Nothing in the garden will ever be perfect, or, perhaps, if perfect for a moment, not perfect for long. Our art involves the living tissue that will not stay in place or remain the same from month to month or year to year. The dwarf lilacs refuse to stay dwarfed, the creeper continues to creep, the deer devour the daylilies, and my replacements as they grow may fail to harmonize.
In my work, however, I am comforted by a lesson I learned from garden designer,Julie Messervey whom I first encountered through her book, The Inward Garden. Messervey believes that “deep within each one of us lies a garden. An intensely personal place, this landscape grows from a rich blend of ingredients – imagination, memory, character, and dreams – that combine in wonderful ways in our innermost selves.” As a designer, Messervey sees her work as giving outward form to these inward gardens, though the translation may never be perfect.
Messervy trained for two years in Japan learning the art of the Japanese garden. At the heart of this art lies a perception about “perfection.” Here is the story as it is told many places:
“Centuries back, in the height of the Japanese autumn, in one of Kyoto’s majestic gardens, a tea master asked his disciple to prepare for tea ceremony. The young man trimmed the hedges, raked the gravel, picked the dried leaves from the stones, cleared the moss path of twigs. The garden looked immaculate: not a blade of grass out of place.

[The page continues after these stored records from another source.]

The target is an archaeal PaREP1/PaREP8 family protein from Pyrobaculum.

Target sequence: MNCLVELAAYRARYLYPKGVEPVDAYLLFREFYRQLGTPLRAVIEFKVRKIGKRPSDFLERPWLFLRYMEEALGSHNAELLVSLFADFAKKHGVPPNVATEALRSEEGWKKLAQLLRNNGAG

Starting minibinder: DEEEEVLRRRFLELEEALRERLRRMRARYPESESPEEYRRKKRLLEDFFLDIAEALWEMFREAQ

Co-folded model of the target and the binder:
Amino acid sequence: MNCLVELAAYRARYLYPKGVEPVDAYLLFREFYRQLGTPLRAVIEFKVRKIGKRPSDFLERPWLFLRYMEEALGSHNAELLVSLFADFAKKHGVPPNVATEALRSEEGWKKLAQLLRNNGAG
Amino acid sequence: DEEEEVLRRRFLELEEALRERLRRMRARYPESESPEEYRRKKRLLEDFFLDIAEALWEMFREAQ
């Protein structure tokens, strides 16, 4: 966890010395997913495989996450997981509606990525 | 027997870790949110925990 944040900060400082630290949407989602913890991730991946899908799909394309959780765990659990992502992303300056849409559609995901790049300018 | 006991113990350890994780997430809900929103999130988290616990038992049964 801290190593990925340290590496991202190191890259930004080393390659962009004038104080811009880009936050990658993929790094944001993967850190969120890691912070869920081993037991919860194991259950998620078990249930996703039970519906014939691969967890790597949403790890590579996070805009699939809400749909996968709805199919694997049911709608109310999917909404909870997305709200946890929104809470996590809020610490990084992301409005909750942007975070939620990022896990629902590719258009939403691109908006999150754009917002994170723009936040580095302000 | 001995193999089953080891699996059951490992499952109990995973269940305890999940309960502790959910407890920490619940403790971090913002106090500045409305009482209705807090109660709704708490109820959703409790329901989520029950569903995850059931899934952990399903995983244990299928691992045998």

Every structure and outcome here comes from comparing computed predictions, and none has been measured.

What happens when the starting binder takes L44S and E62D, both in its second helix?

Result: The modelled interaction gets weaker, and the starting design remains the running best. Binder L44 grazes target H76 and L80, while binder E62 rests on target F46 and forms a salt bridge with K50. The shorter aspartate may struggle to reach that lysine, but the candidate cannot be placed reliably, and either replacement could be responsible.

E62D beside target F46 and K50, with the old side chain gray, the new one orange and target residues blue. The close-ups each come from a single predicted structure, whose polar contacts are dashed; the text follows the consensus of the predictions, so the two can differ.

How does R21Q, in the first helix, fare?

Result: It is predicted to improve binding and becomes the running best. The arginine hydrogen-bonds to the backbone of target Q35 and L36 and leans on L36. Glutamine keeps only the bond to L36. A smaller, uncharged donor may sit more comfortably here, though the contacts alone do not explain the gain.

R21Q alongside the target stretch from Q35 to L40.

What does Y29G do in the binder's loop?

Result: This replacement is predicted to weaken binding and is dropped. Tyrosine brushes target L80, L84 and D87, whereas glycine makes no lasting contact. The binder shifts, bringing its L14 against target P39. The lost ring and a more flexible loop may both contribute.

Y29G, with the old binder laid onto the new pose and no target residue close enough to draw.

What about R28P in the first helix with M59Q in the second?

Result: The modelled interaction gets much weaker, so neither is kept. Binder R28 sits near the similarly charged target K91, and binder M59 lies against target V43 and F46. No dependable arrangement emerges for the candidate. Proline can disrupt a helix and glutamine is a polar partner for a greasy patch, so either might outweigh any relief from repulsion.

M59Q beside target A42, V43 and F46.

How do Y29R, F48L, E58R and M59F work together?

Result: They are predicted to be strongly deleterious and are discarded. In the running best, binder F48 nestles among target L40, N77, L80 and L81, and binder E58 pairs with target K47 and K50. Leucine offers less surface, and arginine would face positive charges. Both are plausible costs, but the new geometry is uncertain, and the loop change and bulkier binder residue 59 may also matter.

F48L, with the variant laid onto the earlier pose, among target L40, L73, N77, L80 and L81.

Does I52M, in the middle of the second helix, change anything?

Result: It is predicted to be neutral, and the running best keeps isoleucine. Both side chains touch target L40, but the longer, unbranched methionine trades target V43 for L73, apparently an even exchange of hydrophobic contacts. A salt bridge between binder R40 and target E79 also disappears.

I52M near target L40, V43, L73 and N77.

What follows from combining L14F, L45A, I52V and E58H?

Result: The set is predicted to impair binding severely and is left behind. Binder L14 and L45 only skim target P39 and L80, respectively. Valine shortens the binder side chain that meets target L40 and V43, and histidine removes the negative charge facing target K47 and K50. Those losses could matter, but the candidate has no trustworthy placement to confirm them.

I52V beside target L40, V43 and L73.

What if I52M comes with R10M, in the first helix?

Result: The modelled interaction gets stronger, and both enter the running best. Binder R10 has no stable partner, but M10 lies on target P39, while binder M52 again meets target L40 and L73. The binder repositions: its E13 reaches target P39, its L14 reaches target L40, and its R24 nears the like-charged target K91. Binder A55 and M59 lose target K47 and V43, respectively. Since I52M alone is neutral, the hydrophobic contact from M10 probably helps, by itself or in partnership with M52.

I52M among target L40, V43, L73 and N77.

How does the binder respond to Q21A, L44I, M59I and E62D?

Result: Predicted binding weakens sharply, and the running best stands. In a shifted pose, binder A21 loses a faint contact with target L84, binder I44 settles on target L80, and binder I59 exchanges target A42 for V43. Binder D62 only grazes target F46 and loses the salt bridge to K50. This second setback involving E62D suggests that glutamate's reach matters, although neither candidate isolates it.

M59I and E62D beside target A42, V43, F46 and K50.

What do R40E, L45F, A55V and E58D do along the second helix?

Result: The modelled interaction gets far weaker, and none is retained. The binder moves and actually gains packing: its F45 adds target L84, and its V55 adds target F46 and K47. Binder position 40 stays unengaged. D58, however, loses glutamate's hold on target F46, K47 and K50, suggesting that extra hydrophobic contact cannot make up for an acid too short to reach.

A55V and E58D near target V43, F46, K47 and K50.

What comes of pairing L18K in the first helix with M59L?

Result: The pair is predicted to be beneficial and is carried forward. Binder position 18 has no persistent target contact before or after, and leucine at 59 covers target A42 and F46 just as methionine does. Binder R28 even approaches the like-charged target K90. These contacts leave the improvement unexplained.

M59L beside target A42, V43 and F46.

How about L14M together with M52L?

The master inspected the garden quietly. Then, he reached up at a branch of a maple tree and shook it, watching the auburn leaves fall with haphazard grace on tidied earth. There it was now, the magic of imperfection.”
If pressed to explain this magic, I would say – it lies in freeing us from the illusion of perfection, an illusion that drives and damages. And better than any other art, gardening delivers the magic of imperfection. No gardener works long under the illusion of perfection. Design, plant, mulch. Then edge, weed, prune. Then observe, rejoice, take pride. Then turn your back, then turn again – and gone. The Scotch pine has grown, the edges are sloppy; the top knot of the Viburnum has shot out at a weird angle, the lilacs are tangled; the new plantings no longer keep pace with the old, the proportions are wrong. The garden disillusions us quickly but often with such delightful results. Random maple leaves on raked gravel appeals. That angled branch on ‘Snowflake’ charms.
Francis Bacon once described gardening as “the greater perfection,” distinguishing it from the lesser perfection of architecture which is the work of human hands alone. Gardening, we work with forces beyond our knowledge and control, and we come to realize that the greater perfection is the one we cannot see. And so, relaxed within our limits, we keep on pruning and revising.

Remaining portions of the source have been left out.